The scheme depicted in
Figures 3.1
and
3.2
is really quite general, and applies not only to the evaluation of selection criteria, but to the assessment of policy more generally. A fundamental difficulty with effective policy evaluation is that we rarely get to observe what would have happened if the policy had not been put into effect. Policies are not implemented as controlled experiments, but as concerted actions. Not knowing what would have happened under a different policy makes it enormously difficult to distinguish positive or negative outcomes from good or bad strategies. If the base rate of success is high, even a dubious strategy will seem wise; if the base rate is low, even the wisest strategy can seem foolish. Returning to baseball for just a moment, this idea explains why late-inning “relief” pitchers tend to make or break managers’ careers. If a manager without a good reliever goes to his bullpen late in the game and his team’s lead is squandered, the fans bemoan his decision to change pitchers.
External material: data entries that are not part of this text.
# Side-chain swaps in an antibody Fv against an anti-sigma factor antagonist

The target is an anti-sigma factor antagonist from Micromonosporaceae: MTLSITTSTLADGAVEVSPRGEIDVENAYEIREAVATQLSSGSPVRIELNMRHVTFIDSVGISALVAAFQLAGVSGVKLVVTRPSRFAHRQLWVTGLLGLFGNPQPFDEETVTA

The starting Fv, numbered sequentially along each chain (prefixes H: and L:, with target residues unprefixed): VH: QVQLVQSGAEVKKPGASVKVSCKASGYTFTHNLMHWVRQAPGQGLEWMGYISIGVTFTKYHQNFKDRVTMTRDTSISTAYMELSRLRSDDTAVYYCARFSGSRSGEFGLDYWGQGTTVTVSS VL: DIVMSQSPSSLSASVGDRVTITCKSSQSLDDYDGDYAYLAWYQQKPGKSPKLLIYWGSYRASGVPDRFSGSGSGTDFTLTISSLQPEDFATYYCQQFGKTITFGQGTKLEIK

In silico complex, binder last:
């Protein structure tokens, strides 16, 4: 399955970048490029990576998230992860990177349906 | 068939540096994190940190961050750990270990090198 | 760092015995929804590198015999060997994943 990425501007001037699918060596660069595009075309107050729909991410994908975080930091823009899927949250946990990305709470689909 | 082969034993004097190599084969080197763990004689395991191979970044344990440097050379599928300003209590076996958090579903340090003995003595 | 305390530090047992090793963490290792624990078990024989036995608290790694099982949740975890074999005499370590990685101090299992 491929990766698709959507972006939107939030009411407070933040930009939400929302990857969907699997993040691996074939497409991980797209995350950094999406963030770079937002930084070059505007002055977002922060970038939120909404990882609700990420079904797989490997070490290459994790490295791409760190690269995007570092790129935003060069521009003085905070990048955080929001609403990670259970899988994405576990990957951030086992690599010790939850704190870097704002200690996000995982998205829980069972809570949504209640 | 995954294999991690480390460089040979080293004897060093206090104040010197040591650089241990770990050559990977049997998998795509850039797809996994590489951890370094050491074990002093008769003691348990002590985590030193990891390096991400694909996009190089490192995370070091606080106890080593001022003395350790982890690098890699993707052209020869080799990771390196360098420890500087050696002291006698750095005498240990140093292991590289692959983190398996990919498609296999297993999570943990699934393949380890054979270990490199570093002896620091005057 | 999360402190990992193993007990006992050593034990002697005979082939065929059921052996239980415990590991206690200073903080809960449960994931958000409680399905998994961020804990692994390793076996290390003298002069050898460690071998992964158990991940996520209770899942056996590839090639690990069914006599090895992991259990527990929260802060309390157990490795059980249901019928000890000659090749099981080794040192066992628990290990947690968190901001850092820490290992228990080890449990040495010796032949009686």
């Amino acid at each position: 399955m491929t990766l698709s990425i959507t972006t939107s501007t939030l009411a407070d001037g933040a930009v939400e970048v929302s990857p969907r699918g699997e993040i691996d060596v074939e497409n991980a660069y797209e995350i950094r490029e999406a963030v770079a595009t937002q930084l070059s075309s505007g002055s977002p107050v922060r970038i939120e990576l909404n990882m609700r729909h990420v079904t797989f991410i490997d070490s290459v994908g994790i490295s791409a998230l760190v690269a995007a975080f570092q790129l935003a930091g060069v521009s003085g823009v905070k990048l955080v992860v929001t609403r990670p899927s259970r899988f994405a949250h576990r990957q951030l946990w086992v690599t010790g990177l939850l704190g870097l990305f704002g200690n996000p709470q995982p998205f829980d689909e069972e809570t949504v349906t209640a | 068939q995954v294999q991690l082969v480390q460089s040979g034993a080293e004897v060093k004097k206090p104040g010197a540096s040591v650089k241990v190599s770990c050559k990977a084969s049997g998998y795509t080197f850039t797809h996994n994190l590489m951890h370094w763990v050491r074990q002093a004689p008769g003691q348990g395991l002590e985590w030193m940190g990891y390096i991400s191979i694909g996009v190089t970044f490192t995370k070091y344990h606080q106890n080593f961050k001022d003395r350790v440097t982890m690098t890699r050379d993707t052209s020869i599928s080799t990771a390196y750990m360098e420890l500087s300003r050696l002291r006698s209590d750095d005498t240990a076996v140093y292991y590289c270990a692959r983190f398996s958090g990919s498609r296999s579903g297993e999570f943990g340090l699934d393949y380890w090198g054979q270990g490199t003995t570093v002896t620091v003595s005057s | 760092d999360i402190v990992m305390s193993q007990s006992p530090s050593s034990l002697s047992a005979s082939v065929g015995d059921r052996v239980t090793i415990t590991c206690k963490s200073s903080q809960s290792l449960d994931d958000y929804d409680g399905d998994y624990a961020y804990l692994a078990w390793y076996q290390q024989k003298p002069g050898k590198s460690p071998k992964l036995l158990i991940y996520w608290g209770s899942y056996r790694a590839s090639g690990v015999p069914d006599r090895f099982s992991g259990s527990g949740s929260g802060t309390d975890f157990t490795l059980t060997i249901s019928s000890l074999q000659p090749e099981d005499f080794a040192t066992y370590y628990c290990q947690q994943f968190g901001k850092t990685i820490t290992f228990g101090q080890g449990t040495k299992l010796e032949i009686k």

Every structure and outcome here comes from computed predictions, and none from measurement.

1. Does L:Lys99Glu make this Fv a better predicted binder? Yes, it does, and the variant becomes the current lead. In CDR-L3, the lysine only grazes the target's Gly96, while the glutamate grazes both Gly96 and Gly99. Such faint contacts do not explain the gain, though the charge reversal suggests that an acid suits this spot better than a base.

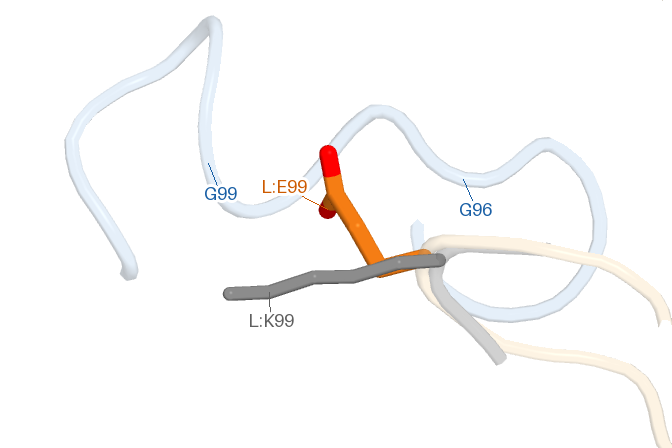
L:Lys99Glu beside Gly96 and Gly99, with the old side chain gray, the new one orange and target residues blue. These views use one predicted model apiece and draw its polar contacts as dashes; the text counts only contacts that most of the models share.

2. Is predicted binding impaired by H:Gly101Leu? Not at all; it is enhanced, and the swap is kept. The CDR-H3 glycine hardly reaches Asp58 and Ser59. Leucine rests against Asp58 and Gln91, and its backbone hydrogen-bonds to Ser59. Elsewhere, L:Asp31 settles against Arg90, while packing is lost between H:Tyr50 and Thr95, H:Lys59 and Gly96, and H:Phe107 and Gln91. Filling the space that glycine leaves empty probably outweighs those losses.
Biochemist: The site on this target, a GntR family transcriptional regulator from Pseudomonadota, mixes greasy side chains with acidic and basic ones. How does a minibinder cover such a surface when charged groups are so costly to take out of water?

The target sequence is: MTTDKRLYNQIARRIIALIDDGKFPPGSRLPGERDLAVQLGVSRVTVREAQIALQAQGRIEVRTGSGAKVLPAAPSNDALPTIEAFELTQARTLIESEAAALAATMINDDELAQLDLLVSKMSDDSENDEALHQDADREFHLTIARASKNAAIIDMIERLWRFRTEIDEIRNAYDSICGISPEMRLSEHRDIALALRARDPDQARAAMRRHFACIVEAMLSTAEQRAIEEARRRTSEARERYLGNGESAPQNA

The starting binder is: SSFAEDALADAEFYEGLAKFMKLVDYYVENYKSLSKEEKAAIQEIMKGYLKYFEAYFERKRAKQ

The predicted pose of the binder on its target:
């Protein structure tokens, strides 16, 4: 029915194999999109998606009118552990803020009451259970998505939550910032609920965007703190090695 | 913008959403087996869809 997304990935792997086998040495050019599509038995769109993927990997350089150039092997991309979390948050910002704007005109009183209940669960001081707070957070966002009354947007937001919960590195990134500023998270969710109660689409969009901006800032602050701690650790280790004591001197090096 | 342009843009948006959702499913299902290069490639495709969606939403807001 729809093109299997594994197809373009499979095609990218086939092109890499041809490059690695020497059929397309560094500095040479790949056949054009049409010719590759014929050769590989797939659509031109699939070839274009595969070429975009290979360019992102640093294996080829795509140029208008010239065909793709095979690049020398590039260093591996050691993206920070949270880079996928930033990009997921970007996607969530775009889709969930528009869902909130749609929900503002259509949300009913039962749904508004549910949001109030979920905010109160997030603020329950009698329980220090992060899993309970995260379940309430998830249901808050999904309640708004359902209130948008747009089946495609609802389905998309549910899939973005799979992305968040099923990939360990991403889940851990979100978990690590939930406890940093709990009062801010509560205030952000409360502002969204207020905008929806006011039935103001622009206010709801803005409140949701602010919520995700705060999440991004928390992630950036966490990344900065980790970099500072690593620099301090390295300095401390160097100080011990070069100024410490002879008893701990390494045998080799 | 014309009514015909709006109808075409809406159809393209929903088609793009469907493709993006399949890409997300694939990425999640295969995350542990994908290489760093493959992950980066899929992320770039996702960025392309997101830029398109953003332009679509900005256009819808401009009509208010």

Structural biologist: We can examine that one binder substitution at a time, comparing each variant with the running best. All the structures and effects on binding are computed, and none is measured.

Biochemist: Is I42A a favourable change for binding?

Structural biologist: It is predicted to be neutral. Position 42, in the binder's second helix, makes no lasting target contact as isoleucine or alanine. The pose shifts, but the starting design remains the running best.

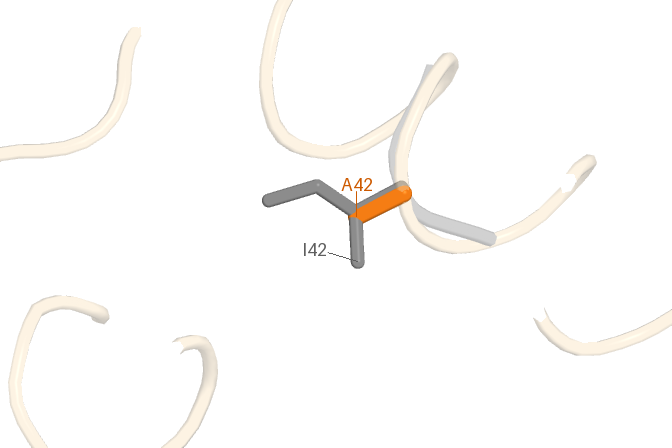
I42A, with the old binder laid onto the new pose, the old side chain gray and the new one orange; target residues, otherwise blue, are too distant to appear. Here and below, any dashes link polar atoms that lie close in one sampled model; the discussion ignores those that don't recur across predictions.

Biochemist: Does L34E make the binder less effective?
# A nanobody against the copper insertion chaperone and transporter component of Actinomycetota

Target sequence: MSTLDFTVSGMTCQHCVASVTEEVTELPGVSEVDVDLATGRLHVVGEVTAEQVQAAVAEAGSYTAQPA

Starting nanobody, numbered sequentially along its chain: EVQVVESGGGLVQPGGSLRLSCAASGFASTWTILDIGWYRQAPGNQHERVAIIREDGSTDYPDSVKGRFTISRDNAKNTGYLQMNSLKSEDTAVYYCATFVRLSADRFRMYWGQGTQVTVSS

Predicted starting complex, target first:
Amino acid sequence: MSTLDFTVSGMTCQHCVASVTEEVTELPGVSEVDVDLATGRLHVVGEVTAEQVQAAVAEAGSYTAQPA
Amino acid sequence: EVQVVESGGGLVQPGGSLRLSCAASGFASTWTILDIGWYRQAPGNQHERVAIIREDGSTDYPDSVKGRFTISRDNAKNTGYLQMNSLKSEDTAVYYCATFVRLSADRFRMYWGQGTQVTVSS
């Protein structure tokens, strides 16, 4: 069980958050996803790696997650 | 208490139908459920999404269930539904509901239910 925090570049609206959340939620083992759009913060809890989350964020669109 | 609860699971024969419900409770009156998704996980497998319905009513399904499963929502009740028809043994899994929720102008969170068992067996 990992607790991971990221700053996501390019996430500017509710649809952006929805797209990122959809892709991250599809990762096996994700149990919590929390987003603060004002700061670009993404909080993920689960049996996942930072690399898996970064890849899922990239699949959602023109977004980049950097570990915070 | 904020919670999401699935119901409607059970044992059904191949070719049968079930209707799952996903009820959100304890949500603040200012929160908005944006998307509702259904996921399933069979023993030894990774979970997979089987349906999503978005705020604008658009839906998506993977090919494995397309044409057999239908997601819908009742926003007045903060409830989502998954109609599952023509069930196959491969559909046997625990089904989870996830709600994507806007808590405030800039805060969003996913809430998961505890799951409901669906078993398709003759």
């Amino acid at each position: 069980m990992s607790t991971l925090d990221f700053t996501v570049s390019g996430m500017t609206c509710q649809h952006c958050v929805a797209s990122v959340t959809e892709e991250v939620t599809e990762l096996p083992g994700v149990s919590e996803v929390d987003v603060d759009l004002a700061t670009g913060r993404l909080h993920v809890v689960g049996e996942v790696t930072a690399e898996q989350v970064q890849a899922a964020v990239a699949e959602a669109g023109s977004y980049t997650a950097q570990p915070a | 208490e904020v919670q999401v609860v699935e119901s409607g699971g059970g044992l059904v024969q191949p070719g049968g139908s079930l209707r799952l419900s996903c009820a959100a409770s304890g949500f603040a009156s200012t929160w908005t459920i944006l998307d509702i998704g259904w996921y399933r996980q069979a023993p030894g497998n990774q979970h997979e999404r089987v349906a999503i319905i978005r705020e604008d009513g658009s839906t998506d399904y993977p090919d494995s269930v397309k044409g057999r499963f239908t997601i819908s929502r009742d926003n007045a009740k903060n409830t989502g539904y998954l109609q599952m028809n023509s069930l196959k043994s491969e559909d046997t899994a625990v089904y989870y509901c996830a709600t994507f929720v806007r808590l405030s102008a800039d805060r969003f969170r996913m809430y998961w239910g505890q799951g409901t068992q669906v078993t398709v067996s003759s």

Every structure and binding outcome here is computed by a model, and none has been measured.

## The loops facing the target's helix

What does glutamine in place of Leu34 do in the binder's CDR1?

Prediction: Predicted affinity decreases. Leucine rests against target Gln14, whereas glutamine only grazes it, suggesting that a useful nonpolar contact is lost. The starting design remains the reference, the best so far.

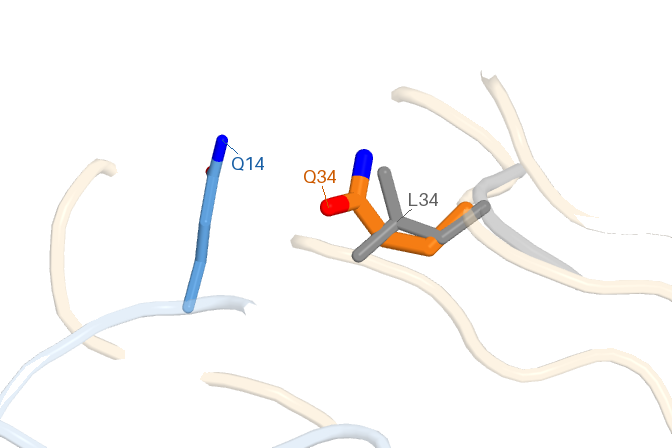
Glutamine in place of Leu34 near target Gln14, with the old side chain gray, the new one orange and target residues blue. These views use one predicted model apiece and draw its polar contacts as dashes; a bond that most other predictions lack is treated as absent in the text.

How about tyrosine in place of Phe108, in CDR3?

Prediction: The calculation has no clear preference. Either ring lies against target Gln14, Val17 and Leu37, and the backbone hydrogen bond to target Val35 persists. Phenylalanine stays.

If, mindful of his ineffective bullpen, he leaves a tiring pitcher in the game too long and loses, he is criticized for that too. It is hard to look good when you only have two options and both of them are bad.

Figure 3.2
Information Commonly Available for Assessing the Relationship Between Initial Selection and Subsequent Performance

Selection Criterion

This idea is illustrated even more clearly by considering a specific policy that is widely viewed as a fiasco—the United States’ military intervention in Viet Nam. The actions taken there were clearly disastrous: After the loss of more than 50,000 American lives and incalculable devastation to Southeast Asia, Viet Nam now exists as a unified, communist country. However, it is interesting to speculate about what lessons we would have learned and whether we would have been any more pleased with the outcome had we employed a different strategy. At least from the standpoint of the Democratic Party that was then in power, a non-interventionist strategy might have been equally disastrous. A unified, communist regime would exist in Viet Nam, a Democratic administration would be saddled with the “loss” of Southeast Asia to go with the party’s earlier loss of China, the right wing in the United States would be enormously strengthened, and important lessons about the limits of our military power would not have been learned, leaving us to lose American lives in some other theater of the world. Had we pursued a non-interventionist strategy, in other words, we might be terribly dissatisfied with
that
outcome and wish we had acted more forcefully. Sometimes the deck is just stacked against us and any policy is likely to produce unsatisfactory results. That can be hard to see, however, when only one policy can be implemented.